For more information on pursuing trade policy interests through the legislative process, please contact Nicole Bivens Collinson at (202) 730-4956 or via email).

Tariffs. The Global Trade Accountability Act (S. 691, introduced March 16 by Sen. Lee, R-Utah) would require both chambers of Congress to affirmatively approve of any unilateral trade actions by the president before they could take effect. Such actions would include increases in tariffs or duties, tightening of tariff-rate quotas or quantitative restrictions on imports, and other restrictions or prohibitions on imports. The bill does allow for national emergency exceptions for 90 days, after which the president would still have to obtain approval from both chambers of Congress.

Buy American. The Act (S. 732, introduced March 11 by Sen. Murphy, D-Conn.) would direct the General Services Administration to establish a central, publicly-available website to collect and display information about each requested waiver to Buy American laws. A press release from Murphy’s office said this website would allow manufacturers and other interested parties to identify contract opportunities and hold federal agencies accountable for abusing Buy American waivers. It would also give manufacturers the chance to challenge pending waivers sought by federal agencies.

Exports. The Building Rural Investments, Development, and Growth for the Economy Act (H.R. 1701, introduced March 9 by Rep. Miller, R-W.V.) would direct the departments of Commerce and State to promote exports of goods from rural regions, with a focus on small businesses, and to facilitate foreign investments into U.S. rural communities.

S. 707 (introduced March 11 by Sen. Wicker, R-Miss.) and H.R. 1819 (introduced March 11 by Rep. Garamendi, D-Calif.) would require a certain percentage of natural gas and crude oil exports to be transported on U.S.-built and -flagged vessels.

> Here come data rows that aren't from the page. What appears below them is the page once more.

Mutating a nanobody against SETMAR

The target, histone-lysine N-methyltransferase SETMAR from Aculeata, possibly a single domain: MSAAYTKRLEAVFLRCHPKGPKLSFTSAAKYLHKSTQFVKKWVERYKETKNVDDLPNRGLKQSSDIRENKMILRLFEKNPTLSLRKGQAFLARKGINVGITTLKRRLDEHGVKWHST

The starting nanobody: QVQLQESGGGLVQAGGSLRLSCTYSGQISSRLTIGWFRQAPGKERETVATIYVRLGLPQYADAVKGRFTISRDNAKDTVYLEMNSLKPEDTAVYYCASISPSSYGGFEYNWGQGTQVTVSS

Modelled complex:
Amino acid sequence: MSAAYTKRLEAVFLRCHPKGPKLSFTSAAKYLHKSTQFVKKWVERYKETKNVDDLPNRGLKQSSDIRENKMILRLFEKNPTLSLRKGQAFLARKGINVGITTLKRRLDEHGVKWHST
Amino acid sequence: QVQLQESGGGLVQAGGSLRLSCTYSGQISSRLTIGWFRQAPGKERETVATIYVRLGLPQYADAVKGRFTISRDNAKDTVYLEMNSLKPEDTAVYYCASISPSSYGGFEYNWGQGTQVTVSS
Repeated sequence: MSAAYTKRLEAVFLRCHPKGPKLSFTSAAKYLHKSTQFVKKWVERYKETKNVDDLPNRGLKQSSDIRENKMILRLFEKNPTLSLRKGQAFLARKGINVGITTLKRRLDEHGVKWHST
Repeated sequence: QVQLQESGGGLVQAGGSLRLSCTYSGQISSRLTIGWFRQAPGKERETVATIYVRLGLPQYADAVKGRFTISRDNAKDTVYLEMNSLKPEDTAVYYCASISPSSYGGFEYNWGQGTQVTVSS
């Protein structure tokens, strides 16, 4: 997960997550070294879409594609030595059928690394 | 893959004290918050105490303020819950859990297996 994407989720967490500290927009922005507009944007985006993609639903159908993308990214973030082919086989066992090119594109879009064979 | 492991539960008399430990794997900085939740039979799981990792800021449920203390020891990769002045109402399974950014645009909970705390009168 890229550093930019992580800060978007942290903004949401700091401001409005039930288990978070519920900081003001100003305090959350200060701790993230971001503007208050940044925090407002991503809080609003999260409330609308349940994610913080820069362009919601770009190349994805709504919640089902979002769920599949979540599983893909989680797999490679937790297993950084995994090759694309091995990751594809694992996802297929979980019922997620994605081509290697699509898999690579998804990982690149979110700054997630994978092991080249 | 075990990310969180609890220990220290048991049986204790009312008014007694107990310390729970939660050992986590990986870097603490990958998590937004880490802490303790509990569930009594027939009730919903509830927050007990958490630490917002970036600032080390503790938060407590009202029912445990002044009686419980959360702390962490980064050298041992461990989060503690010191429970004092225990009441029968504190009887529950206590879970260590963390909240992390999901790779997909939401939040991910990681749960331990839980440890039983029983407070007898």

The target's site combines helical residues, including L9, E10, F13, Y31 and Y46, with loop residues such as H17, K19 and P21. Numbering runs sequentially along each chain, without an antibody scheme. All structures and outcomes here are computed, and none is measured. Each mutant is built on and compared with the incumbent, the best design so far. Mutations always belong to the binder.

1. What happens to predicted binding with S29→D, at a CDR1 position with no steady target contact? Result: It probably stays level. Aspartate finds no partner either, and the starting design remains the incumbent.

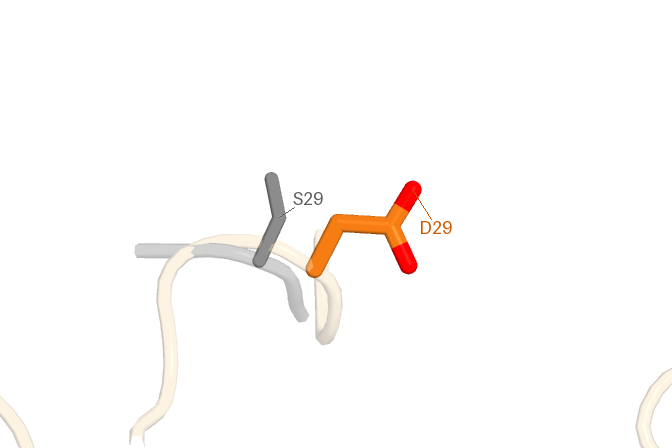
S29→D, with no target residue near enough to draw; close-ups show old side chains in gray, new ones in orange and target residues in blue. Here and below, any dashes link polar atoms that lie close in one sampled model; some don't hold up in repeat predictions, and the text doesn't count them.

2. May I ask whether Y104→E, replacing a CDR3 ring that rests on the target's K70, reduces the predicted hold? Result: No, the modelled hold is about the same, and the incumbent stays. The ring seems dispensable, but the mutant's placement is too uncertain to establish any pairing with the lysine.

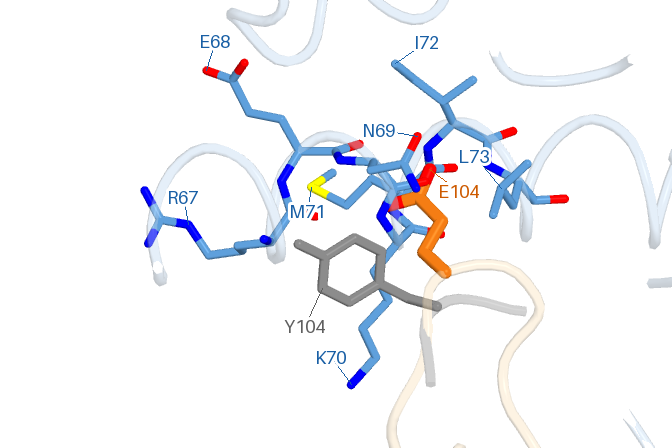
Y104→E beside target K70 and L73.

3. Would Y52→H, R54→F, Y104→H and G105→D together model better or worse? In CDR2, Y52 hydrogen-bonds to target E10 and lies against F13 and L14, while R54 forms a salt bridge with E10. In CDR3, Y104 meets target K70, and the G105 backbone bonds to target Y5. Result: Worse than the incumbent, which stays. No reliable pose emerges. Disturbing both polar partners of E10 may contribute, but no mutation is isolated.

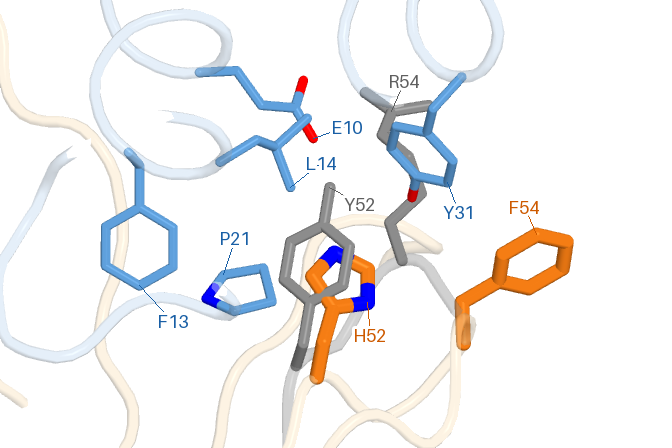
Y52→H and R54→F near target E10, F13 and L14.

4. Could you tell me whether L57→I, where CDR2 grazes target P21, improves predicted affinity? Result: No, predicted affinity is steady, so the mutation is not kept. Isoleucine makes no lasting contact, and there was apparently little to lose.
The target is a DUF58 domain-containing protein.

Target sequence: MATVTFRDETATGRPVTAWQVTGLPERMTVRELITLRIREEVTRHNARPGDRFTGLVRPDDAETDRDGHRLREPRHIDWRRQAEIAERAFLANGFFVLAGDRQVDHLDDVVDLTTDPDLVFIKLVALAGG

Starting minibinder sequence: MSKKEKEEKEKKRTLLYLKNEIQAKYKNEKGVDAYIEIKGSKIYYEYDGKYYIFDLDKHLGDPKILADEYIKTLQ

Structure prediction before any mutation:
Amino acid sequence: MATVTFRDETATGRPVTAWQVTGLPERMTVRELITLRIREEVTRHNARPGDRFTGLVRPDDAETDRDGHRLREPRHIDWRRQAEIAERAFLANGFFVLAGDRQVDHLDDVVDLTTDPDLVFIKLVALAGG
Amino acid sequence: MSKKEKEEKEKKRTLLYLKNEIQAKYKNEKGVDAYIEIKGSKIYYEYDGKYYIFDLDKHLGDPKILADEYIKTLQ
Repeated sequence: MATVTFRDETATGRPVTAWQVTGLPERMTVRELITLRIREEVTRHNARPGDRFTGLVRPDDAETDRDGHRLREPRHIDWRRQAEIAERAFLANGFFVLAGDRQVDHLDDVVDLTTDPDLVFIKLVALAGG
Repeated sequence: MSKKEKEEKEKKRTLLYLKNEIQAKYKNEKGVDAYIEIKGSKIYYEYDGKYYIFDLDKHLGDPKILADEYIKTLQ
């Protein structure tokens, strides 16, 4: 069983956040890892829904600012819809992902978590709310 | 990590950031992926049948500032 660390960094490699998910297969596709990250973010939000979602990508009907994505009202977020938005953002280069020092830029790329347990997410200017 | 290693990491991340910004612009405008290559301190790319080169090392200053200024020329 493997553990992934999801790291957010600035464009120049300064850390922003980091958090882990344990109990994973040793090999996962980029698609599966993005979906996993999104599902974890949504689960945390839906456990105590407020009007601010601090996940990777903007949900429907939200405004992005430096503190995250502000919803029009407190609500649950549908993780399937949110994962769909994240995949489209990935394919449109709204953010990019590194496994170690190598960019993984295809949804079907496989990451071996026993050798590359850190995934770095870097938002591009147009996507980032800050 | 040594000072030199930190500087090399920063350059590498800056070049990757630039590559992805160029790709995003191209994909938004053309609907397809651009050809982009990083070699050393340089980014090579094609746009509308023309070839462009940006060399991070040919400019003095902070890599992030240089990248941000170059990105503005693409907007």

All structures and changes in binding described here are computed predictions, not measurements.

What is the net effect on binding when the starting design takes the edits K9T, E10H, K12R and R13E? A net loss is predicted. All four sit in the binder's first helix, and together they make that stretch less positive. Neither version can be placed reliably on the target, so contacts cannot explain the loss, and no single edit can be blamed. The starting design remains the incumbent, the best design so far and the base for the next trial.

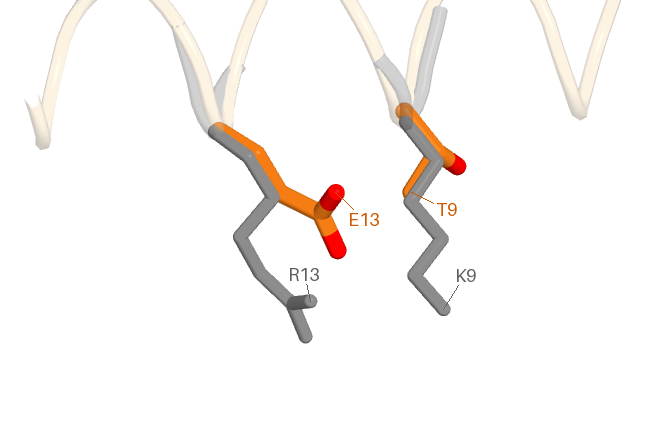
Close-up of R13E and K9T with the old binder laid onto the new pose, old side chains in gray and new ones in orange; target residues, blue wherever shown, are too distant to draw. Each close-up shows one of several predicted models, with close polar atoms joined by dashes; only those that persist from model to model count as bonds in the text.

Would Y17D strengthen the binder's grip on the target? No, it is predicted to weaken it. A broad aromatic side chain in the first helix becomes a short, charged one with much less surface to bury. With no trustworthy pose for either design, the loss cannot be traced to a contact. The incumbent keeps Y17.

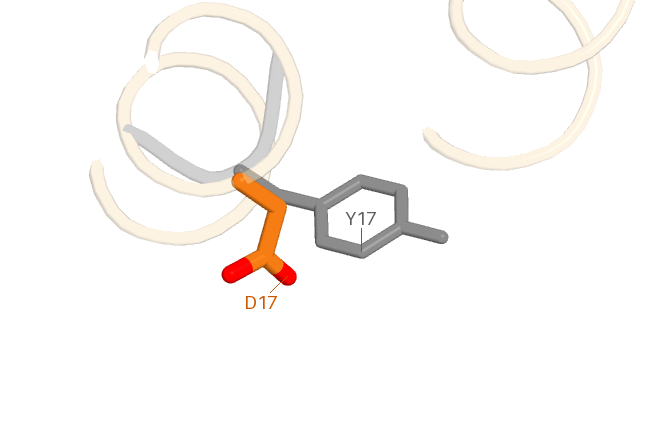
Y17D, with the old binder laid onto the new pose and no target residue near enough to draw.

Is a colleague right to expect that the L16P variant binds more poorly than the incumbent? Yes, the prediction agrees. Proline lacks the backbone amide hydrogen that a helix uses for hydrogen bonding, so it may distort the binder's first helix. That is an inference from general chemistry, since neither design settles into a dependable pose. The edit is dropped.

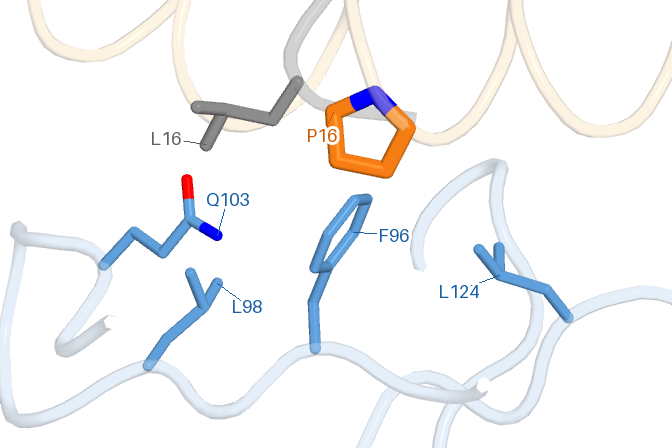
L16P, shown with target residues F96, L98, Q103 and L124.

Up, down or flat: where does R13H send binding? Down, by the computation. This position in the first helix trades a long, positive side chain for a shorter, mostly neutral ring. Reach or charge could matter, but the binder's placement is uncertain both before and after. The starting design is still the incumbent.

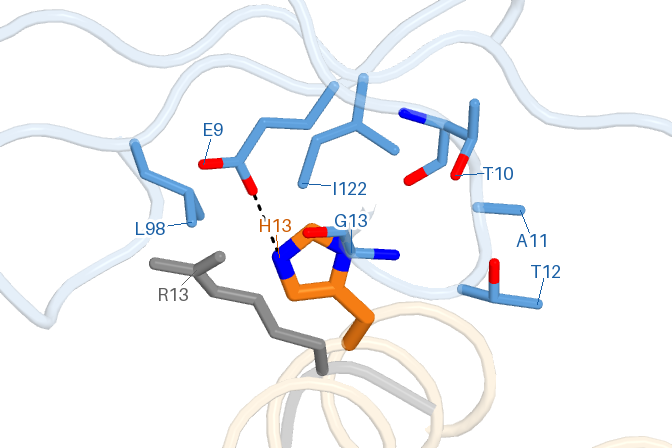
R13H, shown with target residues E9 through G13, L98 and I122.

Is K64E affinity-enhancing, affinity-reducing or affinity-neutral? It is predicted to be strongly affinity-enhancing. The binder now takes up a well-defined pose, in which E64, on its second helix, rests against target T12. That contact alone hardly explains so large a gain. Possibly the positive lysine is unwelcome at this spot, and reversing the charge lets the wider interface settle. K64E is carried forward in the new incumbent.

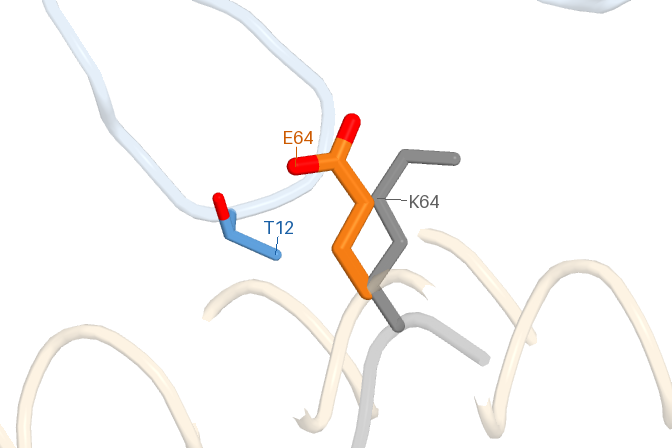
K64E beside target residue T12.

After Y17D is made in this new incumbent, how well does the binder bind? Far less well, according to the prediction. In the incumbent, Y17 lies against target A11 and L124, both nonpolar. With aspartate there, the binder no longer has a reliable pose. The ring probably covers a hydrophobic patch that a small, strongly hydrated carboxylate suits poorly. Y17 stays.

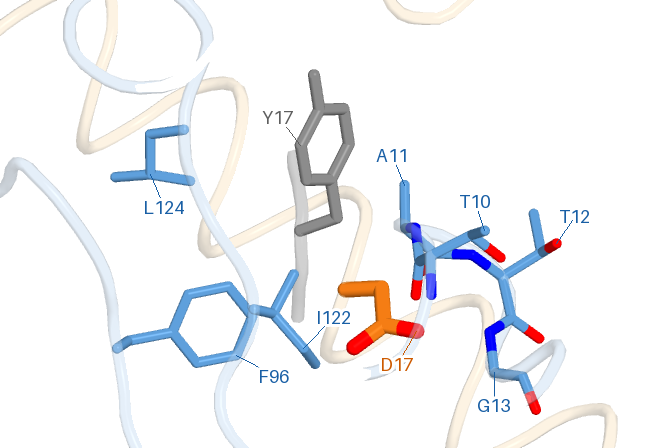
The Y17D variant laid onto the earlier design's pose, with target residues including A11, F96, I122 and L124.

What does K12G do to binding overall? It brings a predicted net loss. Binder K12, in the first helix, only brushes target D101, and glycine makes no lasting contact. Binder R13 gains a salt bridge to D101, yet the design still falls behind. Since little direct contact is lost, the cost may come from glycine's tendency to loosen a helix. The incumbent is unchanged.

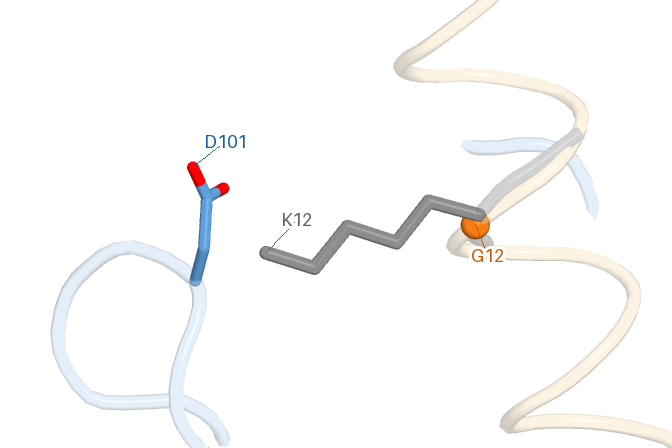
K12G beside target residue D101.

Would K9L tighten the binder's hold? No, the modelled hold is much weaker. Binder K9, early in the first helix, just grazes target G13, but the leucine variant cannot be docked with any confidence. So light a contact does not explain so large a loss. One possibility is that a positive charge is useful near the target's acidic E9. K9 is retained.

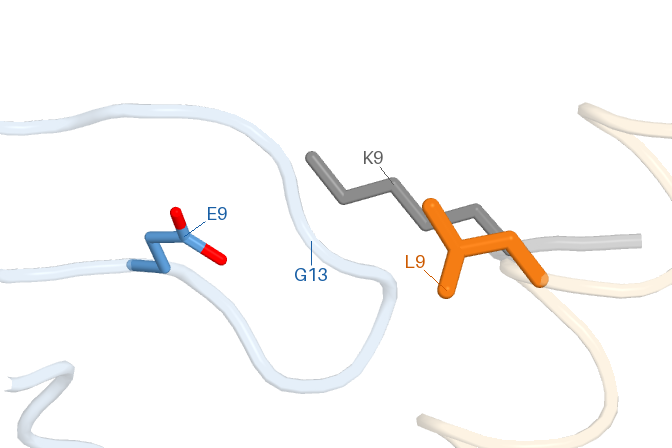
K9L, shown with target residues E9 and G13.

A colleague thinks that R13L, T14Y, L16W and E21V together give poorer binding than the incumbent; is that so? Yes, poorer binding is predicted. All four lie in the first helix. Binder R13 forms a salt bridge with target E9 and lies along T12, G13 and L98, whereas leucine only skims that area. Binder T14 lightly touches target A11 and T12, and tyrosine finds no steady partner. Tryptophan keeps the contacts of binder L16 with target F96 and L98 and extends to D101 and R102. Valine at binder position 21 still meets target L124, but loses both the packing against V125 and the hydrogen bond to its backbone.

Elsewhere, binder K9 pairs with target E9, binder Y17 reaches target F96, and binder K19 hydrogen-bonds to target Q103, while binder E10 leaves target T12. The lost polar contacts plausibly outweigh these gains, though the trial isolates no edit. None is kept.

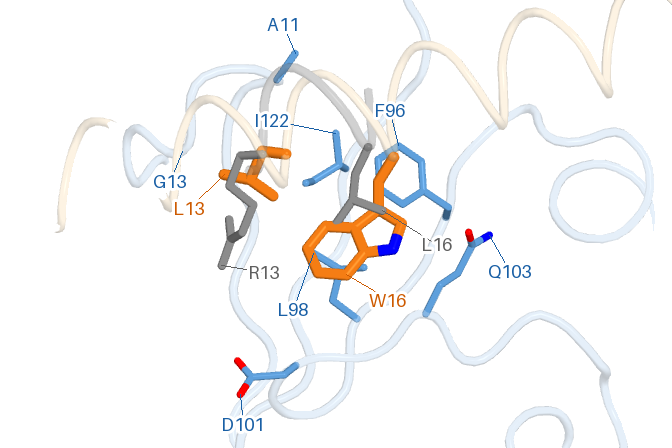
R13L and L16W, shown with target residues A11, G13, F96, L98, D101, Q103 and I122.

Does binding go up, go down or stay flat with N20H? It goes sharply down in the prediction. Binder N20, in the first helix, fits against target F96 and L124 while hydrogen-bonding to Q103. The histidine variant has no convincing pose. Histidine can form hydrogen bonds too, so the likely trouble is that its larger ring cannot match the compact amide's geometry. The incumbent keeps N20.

Invasive Species. The Lacey Act Amendments of 2021 (S. 626, introduced March 9 by Sen. Rubio, R-Fla.) would enhance protections against the importation and transport between states of injurious species. A press release from Rubio’s office said this bill would (1) correct the negative impacts of a 2017 federal court decision that diminished the Fish and Wildlife Service’s ability to manage the establishment and spread of invasive species in the U.S. and (2) grant authority for emergency designation of species that pose an imminent threat and authority to prohibit imports of wildlife species not yet in trade until they have been assessed for injuriousness. 

China. The Strengthening Trade, Regional Alliances, Technology, and Economic and Geopolitical Initiatives Concerning China Act (S. 687, introduced March 10 by Sen. Risch, R-Idaho) would advance a policy for managed strategic competition with China.